そう言って、私の分のトレイも持ってごみ箱に捨ててくれる作業が早すぎて、何も出来なくて、とりあえずお礼だけ言っといた。


それから須賀くんがシャープペンの芯が買いたいからと言って文房具屋さんに行き、芯と赤ペンと青ペンを買い、本屋さんに移動して新作のマンガを買って、あ、そこでは私も愛読雑誌の今月号を買った。


そしてこの前行かなかった雑貨屋さんに行っていいって言ってくれたから、遠慮なく行かせてもらって、私も新しいペンと、クローゼットに入れる匂い袋を買った。


・・・はい。

だいぶ時間もたって、あちこち買い物もしたんだけど。

私、須賀くんに一円も使ってないのです。

あれ?お礼って、何を強請られるのでしょうか?


「須賀くん・・・」


「ん?」


「あの、今日はお礼をしに来たんだよね?」


「そうだよ」


「私、何も買ってあげてないよ?あ、もしかしてケーキとか?だったらこの一階にお菓子屋さんがいっぱい入ってるからそこに行こうか?」


「いや、いいよ」


「じゃあ何を・・・」


「これ」


「ん?何?」


「買い物付き合ってくれたのがお礼」

 

「え・・・?こんなんでいいの?」


「そ。
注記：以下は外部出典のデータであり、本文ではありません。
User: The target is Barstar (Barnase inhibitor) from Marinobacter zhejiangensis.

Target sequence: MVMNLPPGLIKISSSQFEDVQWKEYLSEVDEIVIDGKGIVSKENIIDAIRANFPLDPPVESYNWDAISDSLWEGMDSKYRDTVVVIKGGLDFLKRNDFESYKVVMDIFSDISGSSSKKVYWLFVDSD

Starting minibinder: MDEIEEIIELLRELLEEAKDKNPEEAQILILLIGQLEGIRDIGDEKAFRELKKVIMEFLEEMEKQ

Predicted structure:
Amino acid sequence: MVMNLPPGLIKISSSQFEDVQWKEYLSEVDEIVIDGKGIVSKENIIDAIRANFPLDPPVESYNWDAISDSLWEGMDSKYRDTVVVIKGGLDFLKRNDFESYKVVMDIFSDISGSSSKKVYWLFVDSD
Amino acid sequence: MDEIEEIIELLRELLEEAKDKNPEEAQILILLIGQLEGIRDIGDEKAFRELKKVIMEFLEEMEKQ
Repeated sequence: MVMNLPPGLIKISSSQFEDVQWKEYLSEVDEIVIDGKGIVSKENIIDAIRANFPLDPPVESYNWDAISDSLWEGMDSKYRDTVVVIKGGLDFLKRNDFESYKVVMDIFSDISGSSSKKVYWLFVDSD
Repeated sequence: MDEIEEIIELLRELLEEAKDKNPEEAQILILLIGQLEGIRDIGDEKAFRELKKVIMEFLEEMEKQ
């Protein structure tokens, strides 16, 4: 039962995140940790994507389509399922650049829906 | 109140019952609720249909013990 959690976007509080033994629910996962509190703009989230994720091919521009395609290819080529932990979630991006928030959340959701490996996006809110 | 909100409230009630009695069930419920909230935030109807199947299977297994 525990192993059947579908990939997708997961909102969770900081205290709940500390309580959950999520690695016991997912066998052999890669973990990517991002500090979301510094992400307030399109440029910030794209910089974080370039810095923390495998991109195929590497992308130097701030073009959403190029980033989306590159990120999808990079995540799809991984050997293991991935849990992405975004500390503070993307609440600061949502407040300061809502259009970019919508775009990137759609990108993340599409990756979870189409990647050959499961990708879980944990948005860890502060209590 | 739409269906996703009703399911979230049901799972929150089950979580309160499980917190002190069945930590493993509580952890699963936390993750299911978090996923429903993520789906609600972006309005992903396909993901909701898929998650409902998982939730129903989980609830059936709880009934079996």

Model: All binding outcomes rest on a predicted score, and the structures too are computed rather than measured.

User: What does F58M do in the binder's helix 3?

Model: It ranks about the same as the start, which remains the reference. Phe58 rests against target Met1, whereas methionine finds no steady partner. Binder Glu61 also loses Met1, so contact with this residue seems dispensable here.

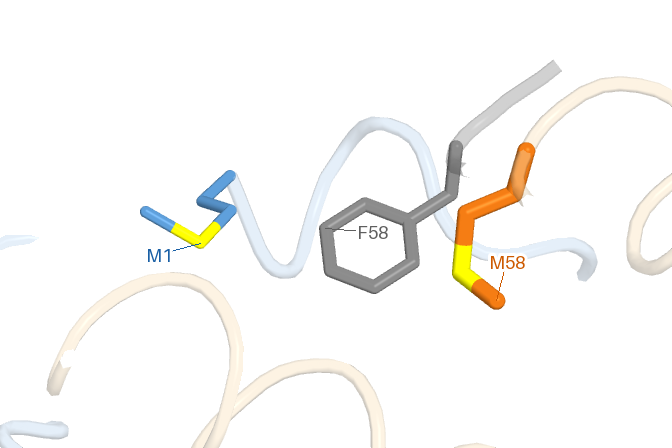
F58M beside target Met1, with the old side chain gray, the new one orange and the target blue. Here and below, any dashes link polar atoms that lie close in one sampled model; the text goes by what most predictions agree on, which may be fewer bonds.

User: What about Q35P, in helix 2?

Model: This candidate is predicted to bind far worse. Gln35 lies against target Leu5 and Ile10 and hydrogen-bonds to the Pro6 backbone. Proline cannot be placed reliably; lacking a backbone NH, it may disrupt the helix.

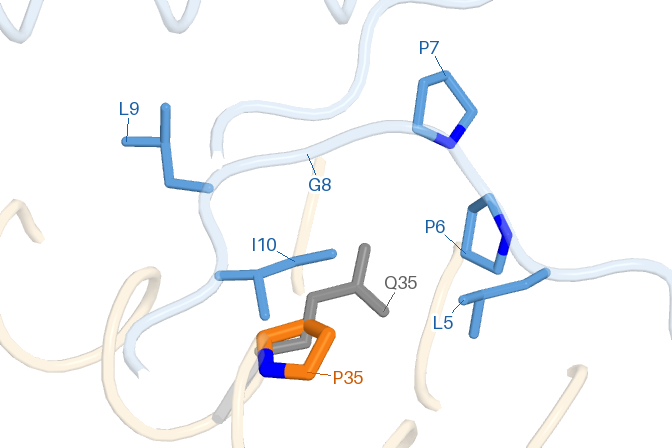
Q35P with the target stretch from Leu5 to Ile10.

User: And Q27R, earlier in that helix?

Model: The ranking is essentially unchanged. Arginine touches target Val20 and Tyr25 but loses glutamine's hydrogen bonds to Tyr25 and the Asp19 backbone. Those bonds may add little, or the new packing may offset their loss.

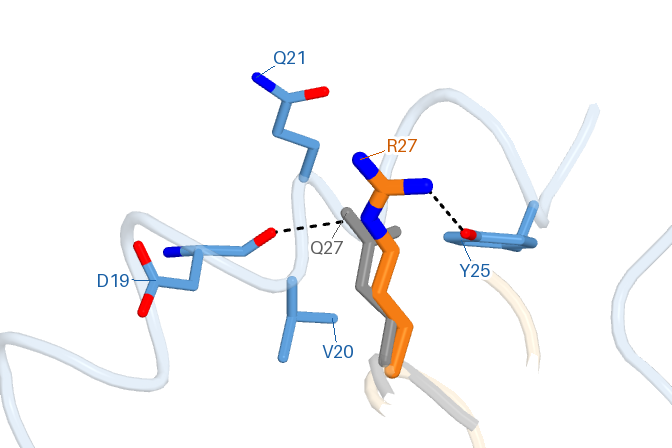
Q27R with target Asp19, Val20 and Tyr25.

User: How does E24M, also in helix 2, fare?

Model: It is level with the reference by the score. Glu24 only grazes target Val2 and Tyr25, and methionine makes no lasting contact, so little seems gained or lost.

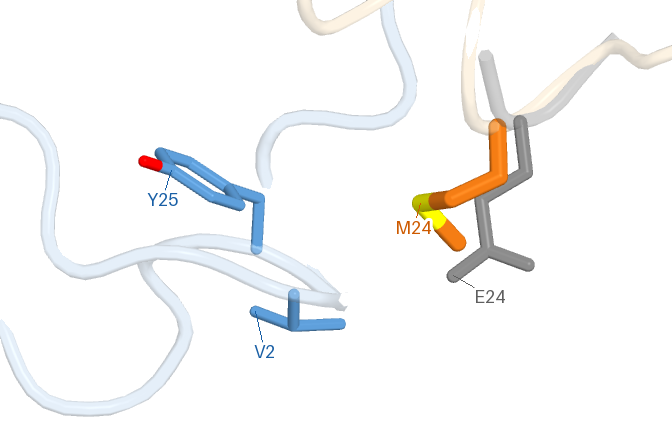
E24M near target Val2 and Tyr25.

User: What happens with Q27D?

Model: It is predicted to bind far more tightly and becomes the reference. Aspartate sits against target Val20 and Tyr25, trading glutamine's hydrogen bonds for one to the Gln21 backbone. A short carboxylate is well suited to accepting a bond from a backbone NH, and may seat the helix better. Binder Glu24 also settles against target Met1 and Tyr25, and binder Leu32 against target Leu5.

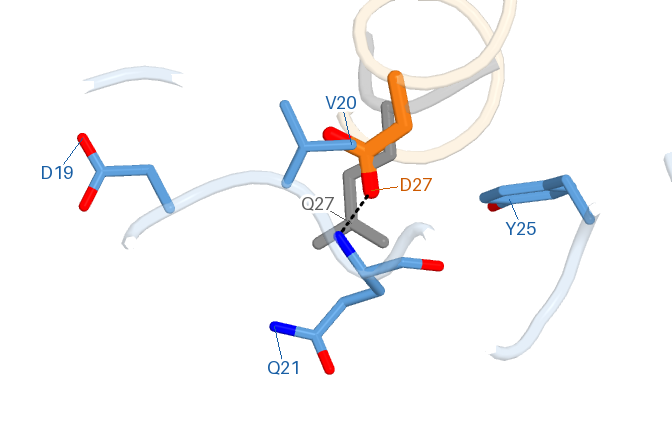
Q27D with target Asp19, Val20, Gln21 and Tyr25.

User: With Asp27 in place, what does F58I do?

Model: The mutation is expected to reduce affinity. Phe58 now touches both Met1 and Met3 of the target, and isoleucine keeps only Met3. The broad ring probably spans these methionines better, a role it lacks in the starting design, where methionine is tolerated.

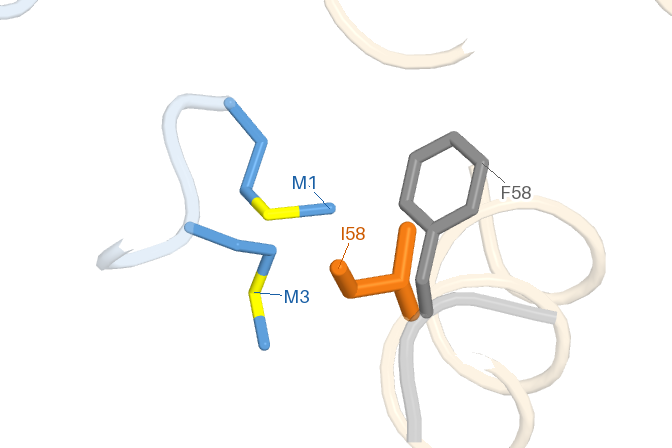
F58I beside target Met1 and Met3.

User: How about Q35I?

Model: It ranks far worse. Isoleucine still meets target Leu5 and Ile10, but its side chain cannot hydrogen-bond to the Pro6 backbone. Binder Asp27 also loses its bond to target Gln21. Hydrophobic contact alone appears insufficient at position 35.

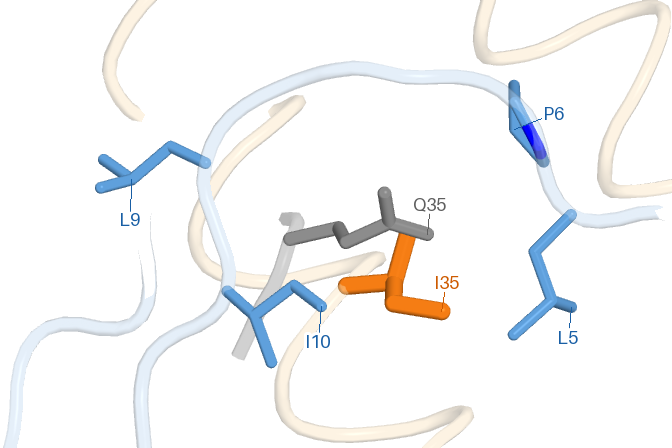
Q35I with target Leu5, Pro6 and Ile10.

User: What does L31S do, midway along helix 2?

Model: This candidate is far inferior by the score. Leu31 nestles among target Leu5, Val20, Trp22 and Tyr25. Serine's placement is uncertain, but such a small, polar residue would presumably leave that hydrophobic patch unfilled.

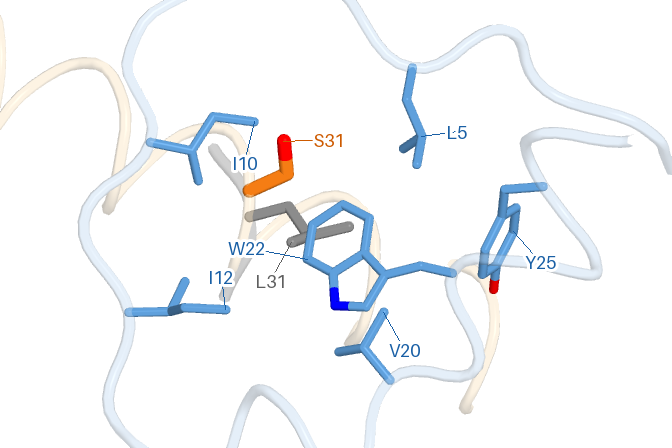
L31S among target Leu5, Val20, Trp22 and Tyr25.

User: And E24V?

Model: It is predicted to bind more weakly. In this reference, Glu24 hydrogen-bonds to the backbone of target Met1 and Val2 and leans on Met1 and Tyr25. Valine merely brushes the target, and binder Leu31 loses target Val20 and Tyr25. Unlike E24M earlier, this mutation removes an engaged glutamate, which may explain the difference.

こんなんでいいの」


「何か悪いよ・・・」


「そう?じゃあまた付き合ってよ」


なんですと!?

これって、お礼じゃなくて、私のご褒美になるんですけど!


だって、やっぱり、これって、おデート・・・!




この日はこの後疲れたからってアイスを食べて、結局夕方まで一緒にいた。


贅沢な半日だった・・・。


試験疲れですぐに眠れると思ったけど、興奮してなかなか眠くならなかった。